▶ **Your assignment**:
Look for "fourth" in each line of the records, and copy the lines that have it.

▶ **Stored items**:
_ _ _
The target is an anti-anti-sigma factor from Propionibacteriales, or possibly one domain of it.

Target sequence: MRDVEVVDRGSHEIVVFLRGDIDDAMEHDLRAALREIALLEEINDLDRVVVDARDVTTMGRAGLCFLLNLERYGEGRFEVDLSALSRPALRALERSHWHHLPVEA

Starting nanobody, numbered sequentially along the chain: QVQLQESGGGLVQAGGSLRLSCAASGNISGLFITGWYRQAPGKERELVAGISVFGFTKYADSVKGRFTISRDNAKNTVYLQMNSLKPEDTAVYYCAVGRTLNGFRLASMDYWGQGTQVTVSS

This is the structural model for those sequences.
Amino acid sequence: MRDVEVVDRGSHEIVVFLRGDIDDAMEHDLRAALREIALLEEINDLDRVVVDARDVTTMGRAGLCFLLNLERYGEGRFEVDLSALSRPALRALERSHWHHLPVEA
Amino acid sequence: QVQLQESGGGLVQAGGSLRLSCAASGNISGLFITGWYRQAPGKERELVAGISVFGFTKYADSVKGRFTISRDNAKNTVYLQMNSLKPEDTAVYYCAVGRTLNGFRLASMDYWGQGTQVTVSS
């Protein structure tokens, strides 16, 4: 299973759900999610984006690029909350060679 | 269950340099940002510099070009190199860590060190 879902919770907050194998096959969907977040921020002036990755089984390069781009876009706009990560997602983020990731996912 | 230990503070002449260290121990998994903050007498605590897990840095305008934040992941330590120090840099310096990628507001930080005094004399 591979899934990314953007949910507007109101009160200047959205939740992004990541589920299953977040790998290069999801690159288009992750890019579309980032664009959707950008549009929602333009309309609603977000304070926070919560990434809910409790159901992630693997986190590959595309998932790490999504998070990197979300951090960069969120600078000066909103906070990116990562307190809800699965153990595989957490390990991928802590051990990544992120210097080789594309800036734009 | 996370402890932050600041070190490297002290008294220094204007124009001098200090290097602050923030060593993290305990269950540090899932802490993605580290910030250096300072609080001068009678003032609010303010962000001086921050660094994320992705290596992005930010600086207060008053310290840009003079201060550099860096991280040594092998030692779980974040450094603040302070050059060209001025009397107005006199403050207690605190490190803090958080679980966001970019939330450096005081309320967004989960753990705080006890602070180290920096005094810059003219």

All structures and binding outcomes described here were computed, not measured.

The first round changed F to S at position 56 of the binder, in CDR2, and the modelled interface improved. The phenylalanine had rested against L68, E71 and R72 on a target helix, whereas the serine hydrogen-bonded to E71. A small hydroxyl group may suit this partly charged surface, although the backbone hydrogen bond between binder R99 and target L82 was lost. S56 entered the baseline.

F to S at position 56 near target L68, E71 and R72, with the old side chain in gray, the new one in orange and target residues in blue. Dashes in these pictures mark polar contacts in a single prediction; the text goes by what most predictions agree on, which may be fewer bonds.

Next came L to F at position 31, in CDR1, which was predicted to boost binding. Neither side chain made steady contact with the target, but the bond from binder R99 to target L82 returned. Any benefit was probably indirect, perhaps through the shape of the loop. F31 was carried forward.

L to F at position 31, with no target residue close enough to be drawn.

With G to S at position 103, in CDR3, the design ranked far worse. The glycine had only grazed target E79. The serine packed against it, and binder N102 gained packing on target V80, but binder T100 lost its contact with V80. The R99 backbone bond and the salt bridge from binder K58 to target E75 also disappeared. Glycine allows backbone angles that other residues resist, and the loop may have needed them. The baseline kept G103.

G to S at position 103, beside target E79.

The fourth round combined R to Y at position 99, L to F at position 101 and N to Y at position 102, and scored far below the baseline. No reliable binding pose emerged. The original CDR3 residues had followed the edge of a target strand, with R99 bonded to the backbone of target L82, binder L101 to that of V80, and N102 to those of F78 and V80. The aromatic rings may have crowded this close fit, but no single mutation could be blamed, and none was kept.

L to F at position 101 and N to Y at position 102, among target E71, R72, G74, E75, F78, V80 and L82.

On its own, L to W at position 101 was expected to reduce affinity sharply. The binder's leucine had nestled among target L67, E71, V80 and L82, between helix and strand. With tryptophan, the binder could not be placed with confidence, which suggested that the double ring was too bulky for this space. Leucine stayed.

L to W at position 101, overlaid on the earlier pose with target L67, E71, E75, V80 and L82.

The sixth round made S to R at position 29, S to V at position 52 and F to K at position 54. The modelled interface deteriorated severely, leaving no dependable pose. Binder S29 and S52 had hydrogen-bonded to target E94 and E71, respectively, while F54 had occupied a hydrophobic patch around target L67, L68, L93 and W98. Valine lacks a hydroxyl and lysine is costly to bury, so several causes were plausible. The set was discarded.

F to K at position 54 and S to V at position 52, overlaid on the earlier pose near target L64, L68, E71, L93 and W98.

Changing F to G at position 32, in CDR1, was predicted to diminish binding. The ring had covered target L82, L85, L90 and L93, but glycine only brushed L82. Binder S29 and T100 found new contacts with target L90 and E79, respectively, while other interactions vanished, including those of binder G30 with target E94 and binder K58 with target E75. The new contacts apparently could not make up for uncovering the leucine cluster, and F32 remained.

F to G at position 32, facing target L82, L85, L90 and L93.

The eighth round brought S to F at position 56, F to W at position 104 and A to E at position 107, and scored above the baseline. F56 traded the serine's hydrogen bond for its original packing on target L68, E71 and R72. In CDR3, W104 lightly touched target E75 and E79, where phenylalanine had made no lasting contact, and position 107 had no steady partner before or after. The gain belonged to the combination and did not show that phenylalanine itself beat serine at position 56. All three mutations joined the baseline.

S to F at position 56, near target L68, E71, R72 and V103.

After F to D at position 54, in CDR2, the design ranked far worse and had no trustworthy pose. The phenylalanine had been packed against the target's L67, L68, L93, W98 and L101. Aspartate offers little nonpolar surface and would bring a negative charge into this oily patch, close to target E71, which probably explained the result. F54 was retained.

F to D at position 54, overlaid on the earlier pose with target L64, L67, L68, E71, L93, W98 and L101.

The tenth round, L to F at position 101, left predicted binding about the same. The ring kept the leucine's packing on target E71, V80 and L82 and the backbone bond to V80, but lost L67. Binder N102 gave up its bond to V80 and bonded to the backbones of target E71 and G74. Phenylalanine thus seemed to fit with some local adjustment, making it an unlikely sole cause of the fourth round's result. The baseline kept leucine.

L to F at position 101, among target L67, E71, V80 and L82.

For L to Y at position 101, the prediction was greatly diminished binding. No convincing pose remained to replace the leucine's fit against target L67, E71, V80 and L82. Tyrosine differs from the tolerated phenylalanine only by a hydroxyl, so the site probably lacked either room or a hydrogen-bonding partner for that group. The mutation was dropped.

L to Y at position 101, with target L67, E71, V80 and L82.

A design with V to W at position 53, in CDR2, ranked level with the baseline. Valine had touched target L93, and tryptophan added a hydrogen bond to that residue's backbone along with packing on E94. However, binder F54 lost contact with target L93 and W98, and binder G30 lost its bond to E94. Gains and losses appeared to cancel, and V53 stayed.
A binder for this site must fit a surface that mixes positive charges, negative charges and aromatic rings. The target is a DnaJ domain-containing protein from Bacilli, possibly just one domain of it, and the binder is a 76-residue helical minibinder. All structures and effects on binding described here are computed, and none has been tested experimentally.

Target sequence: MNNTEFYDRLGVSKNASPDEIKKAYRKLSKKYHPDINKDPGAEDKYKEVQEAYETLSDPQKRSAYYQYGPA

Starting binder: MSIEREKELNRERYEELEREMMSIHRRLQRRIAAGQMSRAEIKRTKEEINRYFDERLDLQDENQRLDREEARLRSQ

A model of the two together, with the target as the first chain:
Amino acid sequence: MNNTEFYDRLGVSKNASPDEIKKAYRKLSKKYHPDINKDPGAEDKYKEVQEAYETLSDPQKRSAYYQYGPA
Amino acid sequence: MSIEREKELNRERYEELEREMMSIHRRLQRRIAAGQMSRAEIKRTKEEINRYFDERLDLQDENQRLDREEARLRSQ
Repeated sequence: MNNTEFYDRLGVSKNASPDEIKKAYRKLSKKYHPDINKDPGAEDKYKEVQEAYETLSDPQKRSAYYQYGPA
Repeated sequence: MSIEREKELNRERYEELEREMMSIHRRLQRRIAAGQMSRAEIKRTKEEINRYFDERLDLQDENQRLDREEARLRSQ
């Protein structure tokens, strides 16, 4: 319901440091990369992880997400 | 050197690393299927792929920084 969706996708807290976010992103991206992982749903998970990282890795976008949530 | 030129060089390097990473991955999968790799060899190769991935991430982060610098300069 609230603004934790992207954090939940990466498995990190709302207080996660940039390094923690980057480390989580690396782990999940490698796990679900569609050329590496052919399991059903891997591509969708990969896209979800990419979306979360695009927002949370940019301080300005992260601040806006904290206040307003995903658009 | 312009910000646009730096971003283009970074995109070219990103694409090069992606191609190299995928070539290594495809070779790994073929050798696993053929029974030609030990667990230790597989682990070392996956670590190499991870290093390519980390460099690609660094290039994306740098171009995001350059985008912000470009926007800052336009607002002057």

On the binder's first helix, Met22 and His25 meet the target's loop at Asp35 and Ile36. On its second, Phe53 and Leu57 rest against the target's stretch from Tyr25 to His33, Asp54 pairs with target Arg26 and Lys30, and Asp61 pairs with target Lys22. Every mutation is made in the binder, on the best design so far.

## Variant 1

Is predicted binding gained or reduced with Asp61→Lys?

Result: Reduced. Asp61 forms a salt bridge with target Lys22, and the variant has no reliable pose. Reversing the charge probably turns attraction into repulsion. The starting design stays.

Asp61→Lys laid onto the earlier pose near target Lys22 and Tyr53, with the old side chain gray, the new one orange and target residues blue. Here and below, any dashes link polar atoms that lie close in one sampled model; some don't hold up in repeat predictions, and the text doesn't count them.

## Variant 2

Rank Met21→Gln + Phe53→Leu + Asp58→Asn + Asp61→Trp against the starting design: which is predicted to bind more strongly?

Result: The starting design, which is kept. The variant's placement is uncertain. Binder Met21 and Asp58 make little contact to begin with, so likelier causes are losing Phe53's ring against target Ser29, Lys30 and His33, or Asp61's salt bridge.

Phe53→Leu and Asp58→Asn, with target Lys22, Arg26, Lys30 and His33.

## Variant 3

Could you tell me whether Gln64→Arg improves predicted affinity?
_ _ _
▶ **Task result**:
The fourth round combined R to Y at position 99, L to F at position 101 and N to Y at position 102, and scored far below the baseline. No reliable binding pose emerged. The original CDR3 residues had followed the edge of a target strand, with R99 bonded to the backbone of target L82, binder L101 to that of V80, and N102 to those of F78 and V80. The aromatic rings may have crowded this close fit, but no single mutation could be blamed, and none was kept.
The tenth round, L to F at position 101, left predicted binding about the same. The ring kept the leucine's packing on target E71, V80 and L82 and the backbone bond to V80, but lost L67. Binder N102 gave up its bond to V80 and bonded to the backbones of target E71 and G74. Phenylalanine thus seemed to fit with some local adjustment, making it an unlikely sole cause of the fourth round's result. The baseline kept leucine.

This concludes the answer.